In contrast to the inability of T to mediate various androgen-dependent events during sexual development, the biology of hair growth offers an example of the different effects that androgens exert on the proliferation of similar populations of epithelial cells. Specifically, T can stimulate facial hair growth, but causes the regression of scalp hair in aging individuals (75). Hair follicles are intimately associated with the mesenchymally-derived dermal papilla which is believed to provide an important influence on the follicular proliferation. Several lines of evidence support the role of androgens in controlling growth of hair follicles through modulation of the dermal papilla activity: 1) AR has been identified by both ligand binding assay (76) and by immunohistochemical staining in the dermal papilla (77); 2) dermal papillae from androgen-dependent hair follicles contain a greater number of AR than those in non-balding areas (78); 3) in primary dermal papilla cell lines from either androgen-dependent (i.e., beard) or -independent (i.e., non-balding scalp) hair follicles, only the beard dermal papilla-derived cells were able to synthesize DHT when T was added to the media (75); 4) the level of 5a-reductase varied between hair follicles from frontal and occipital sites (79); and 5) dermal papilla can produce extracellular matrix components and mitogenic factors (75). Taken together, these findings suggest that androgen, via the AR, can indirectly mediate an effect on hair follicle proliferation through modulating dermal papilla activity. Though these data do not explain how T modulates cell proliferation in hair follicles, the differences in androgen metabolism and AR expression may, in part, account for the opposite proliferative responses observed in various epithelial tissues. The effect of androgens on cell proliferation in hair follicles may be regulated through regulation of expression of growth factors. Androgens can modulate expression of a variety of growth factors in the prostate stroma.

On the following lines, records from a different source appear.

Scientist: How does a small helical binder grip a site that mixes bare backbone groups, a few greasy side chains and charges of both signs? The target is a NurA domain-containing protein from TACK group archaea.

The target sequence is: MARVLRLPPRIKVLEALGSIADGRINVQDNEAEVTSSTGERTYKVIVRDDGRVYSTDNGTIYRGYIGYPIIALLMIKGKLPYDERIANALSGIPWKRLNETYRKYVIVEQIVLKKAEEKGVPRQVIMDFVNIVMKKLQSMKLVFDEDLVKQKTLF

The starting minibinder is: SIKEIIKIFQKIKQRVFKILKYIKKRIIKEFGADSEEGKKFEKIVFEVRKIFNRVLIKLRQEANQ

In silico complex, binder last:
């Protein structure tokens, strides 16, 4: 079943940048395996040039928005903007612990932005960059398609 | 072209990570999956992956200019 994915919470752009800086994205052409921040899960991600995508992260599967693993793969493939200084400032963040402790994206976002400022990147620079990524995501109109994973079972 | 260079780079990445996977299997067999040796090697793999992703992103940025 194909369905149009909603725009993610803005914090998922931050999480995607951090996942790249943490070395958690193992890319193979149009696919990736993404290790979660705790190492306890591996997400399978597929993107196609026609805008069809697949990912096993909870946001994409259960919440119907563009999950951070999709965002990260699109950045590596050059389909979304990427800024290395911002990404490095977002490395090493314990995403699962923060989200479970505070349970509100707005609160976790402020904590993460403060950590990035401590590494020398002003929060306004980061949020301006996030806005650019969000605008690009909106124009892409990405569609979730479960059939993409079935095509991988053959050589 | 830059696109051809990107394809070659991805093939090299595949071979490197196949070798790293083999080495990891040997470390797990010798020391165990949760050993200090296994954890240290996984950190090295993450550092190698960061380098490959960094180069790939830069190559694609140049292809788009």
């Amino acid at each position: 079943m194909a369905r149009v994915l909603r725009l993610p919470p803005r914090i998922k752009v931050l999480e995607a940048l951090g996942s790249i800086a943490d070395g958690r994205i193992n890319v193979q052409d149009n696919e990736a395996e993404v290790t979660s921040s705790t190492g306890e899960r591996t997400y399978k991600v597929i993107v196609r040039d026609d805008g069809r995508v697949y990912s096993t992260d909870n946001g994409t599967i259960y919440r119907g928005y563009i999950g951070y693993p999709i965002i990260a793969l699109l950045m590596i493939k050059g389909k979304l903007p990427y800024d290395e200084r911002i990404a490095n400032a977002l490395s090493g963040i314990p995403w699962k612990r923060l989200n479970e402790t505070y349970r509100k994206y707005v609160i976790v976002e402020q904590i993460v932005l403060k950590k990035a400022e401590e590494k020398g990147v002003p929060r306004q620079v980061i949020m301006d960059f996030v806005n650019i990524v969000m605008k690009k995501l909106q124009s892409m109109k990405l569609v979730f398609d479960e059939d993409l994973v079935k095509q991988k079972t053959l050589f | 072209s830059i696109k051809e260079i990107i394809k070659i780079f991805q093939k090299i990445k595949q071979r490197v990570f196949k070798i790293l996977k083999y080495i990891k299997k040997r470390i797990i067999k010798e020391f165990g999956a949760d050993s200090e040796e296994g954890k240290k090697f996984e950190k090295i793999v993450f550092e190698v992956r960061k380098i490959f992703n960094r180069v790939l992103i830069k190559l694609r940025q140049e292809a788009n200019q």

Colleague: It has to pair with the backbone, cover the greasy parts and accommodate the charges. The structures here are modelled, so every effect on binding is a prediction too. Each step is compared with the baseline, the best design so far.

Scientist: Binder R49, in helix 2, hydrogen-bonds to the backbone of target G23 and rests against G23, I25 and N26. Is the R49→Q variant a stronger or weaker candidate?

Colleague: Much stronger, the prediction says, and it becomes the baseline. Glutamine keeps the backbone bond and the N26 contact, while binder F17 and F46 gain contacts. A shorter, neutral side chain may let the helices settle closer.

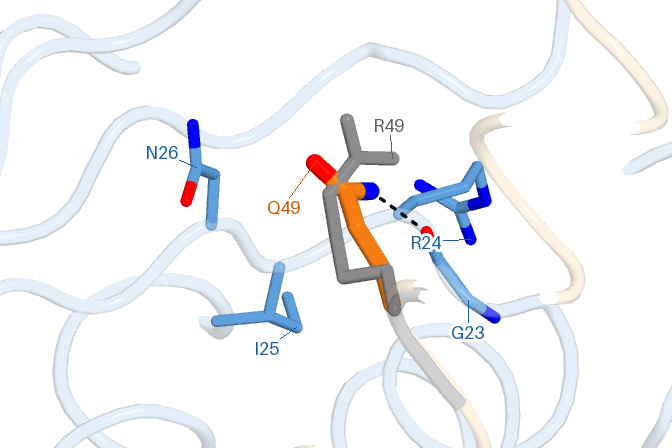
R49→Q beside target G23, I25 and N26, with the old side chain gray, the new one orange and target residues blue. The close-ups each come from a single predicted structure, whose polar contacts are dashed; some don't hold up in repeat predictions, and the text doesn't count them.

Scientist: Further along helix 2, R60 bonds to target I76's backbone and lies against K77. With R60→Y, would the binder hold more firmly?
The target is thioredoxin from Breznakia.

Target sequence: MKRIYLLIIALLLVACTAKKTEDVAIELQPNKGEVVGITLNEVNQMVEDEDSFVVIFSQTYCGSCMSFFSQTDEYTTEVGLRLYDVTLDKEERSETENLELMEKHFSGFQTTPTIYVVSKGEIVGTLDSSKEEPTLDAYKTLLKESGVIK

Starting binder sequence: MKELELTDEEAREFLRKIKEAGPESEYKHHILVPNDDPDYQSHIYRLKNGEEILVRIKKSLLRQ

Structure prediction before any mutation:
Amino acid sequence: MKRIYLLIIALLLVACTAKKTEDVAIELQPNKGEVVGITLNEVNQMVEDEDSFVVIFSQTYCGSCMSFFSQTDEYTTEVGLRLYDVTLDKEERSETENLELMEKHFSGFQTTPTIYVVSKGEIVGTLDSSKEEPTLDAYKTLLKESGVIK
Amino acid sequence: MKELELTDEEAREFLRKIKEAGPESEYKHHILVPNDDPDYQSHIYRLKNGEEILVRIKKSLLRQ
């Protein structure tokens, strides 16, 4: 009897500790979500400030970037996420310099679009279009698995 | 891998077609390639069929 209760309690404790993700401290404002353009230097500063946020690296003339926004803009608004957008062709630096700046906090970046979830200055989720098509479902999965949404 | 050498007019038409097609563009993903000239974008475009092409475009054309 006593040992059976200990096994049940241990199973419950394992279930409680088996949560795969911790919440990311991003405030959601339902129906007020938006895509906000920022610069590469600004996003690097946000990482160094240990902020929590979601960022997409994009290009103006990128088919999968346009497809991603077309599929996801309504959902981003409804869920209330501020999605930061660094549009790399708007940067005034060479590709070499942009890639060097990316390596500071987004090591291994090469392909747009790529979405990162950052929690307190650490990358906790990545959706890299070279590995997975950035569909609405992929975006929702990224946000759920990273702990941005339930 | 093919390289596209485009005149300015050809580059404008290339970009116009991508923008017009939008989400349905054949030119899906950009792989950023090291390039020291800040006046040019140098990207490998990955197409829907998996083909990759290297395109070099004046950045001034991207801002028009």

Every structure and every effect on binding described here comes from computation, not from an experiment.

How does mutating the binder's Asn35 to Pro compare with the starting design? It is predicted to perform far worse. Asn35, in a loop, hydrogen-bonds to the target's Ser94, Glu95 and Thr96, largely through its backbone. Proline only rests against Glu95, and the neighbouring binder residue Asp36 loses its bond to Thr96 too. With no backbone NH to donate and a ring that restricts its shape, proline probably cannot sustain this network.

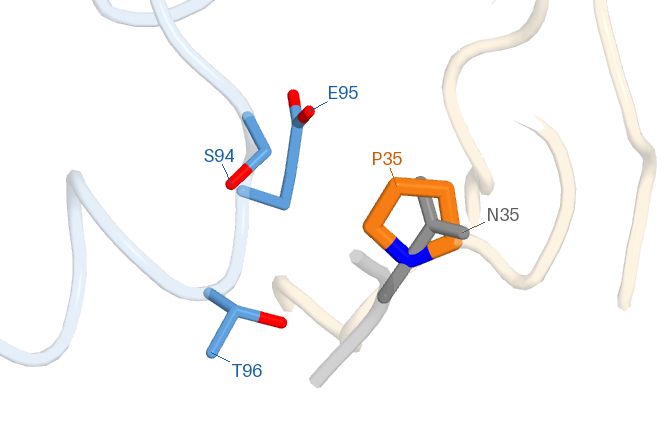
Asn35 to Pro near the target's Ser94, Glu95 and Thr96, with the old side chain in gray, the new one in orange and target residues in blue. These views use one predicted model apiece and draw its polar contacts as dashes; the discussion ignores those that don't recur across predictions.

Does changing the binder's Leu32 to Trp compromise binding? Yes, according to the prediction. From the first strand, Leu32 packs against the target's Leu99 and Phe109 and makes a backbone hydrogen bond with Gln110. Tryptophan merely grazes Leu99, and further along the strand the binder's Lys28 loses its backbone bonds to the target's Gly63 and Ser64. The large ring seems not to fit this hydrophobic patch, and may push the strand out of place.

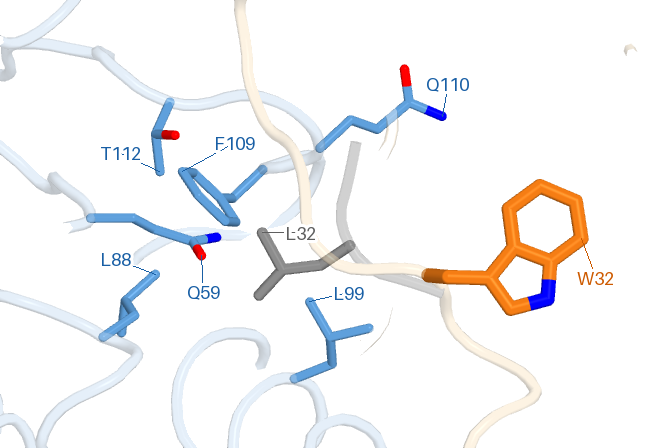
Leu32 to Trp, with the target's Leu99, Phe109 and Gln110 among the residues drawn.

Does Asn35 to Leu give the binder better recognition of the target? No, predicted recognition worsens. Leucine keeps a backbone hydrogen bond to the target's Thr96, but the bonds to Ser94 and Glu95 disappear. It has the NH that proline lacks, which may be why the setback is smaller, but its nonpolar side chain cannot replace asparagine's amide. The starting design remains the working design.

Mesenchymal-epithelial interactions are critical in the development of prostate tissue (reviewed in (80)). Prostate mesenchyme, when coincubated with Sertoli cells, synthesizes extracellular matrix in an androgen-independent manner; however, when exposed to androgen it produces a diffusible substance similar in action to P-Mod-S (81). P-Mod-S, a protein secreted by peritubular cells, can activate a variety of responses such as inhibin production and aromatase activity in Sertoli cells. Its effect on the prostate epithelia is currently unknown; however, it may also stimulate the activity similar to that observed in Sertoli cells thus accounting for one mechanism of mesenchymal-epithelial interaction within the prostate. Gleave et al. demonstrated that prostate fibroblasts secrete a diffusible substance which can stimulate the growth of LNCaP prostate carcinoma cells (82). Androgen deprivation mediated by castration resulted in expression of tenascin in the rat prostate (83).